Torah Tidbits

23 May 2012 / 2 Sivan 5772
Issue 919
Parshat Sho-f'tim 5770
August 12, 2010

Chizuk and Idud

CHIZUK and IDUD for Olim & not-yet-Olim respectively

“Judges and executive officers shall you appoint for yourselves in all the gates which HaShem your God gives you for your tribes and they shall judge the people with just judgment.” - D’varim 16:18

The Parsha presents several of the institutions necessary for nationhood. The opening verse, quoted above, presents the mitzva of appointing judges and enforcers of the judicial decisions. Later (17:15), the Torah presents the mitzva of appointing a king:
“You shall surely set a king over you, whom HaShem your God will choose, from among your brethren shall you set a king over you, you may not place a foreigner over you who is not your brother.”
The institutions of nationhood are directly related to the Land of Israel and to the city of Jerusalem.
Midrash Sifrei notes that the wording of the verse precludes the possibility of appointing a king who is not a resident of the Holy Land. The leader of the People of Israel must come from the Land of Israel.
As far as judges, the Torah instructs that “the man who intentionally does not listen to… the judge, that man shall die and you shall eradicate the evil from Israel” (17:12). The Halacha teaches that ignoring the dictates of the Sanhedrin [the supreme religious court] is a capital crime only when the court sat in Jerusalem.
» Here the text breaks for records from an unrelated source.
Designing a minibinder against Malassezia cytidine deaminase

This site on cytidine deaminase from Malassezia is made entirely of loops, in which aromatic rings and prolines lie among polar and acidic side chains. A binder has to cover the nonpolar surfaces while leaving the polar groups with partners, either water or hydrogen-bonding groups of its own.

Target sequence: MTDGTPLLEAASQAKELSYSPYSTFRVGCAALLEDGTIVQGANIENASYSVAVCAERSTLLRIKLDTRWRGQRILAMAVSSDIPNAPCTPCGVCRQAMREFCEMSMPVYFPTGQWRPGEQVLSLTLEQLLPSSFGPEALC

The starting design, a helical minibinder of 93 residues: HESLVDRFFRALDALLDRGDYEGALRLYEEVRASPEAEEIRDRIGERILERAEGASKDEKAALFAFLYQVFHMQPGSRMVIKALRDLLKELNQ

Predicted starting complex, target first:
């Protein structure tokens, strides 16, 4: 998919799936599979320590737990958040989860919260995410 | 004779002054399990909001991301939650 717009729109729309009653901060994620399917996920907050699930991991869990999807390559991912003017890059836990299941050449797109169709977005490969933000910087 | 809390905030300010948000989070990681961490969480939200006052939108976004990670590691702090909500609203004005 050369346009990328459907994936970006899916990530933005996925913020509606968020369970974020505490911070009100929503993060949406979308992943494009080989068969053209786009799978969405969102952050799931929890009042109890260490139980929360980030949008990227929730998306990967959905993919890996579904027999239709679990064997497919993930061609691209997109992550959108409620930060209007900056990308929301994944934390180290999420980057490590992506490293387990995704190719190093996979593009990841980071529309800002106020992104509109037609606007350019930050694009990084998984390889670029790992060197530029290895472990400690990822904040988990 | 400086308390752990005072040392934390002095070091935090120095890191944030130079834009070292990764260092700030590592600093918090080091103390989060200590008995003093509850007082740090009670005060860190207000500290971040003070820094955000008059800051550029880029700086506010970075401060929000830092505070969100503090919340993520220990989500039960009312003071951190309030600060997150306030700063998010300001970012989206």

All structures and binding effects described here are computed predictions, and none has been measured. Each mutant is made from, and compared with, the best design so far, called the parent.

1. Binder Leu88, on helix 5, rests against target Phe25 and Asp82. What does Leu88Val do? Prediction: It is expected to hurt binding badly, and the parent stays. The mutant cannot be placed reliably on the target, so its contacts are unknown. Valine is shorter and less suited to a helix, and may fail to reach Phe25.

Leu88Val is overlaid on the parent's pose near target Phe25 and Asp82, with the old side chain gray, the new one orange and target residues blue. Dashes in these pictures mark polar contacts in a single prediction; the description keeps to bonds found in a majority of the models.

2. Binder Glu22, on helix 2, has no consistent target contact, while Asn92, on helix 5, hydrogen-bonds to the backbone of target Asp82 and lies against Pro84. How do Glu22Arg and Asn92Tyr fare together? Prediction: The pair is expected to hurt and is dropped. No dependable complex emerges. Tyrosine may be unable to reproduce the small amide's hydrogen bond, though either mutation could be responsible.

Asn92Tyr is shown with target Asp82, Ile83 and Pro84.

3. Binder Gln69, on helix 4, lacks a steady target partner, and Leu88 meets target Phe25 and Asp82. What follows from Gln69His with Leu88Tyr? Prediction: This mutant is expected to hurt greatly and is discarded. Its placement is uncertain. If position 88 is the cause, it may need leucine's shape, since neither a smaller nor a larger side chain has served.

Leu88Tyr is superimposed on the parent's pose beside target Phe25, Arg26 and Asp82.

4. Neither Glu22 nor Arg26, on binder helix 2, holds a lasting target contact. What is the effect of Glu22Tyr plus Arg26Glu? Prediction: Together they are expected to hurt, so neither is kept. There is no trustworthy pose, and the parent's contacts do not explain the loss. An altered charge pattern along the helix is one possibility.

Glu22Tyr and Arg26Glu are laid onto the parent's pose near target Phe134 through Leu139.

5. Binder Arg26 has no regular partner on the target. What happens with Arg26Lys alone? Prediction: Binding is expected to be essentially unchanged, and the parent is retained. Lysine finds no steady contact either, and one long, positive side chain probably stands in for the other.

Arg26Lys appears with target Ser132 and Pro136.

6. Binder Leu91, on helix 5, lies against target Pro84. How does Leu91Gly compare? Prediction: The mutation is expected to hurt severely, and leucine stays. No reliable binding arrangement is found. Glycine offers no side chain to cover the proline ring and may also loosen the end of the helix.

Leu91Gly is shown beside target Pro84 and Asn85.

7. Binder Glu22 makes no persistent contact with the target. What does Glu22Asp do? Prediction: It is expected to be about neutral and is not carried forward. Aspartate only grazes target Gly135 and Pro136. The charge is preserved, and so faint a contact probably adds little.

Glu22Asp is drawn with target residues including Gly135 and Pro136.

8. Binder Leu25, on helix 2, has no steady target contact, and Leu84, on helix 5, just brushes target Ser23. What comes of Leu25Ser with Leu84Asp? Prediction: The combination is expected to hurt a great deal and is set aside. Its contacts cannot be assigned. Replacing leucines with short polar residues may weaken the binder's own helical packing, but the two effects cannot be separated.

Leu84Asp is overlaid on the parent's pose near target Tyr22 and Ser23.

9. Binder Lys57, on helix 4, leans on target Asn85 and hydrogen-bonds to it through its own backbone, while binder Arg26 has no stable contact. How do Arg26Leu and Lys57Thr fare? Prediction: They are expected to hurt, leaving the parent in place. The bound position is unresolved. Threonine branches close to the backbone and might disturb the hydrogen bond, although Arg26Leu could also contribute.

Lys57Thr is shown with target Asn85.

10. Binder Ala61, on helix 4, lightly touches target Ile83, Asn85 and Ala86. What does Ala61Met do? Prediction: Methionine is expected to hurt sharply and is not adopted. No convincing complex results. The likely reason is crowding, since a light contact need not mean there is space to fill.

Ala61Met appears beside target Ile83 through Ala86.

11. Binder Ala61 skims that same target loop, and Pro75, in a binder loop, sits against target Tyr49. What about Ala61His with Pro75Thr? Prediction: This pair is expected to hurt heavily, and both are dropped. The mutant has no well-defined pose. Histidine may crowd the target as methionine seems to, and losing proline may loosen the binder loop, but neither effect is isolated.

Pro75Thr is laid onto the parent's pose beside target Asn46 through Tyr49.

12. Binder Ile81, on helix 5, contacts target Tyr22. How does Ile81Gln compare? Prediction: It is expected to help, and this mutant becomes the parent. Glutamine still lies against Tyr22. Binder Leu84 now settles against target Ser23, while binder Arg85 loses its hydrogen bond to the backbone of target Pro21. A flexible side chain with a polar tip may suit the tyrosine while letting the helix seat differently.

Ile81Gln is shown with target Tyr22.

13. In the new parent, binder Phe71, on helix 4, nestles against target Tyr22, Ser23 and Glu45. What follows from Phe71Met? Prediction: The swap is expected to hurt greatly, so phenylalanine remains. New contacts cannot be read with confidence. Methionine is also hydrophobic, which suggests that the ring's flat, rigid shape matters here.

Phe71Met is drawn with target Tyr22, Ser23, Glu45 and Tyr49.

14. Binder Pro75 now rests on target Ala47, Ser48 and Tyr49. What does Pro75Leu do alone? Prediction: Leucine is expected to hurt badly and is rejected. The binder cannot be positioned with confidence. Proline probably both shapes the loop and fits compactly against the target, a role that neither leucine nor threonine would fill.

The authority of the Sanhedrin can be fully realized only when the court is headquartered in Jerusalem.
[Ed. note: Although capital punishment is possible only for a ZAKEN MAMREI - a Torah scholar who is authorized to render halachic decisions - who flouts the Great Sanhedrin) and has under- gone a series of trials in various courts on the way to the Sanhedrin of 71, and although there might never have been an actual case of execution for this violation - the fact that the language of the Torah is so sharp for the offence of intentially challenging a pronouncement of the Sanhedrin, indicates the severity of such an offence.]
Clearly, the Torah teaches that the nationhood of Israel can be achieved only in the Land of Israel and with Jerusalem as its capital. No other possibility is conceivable.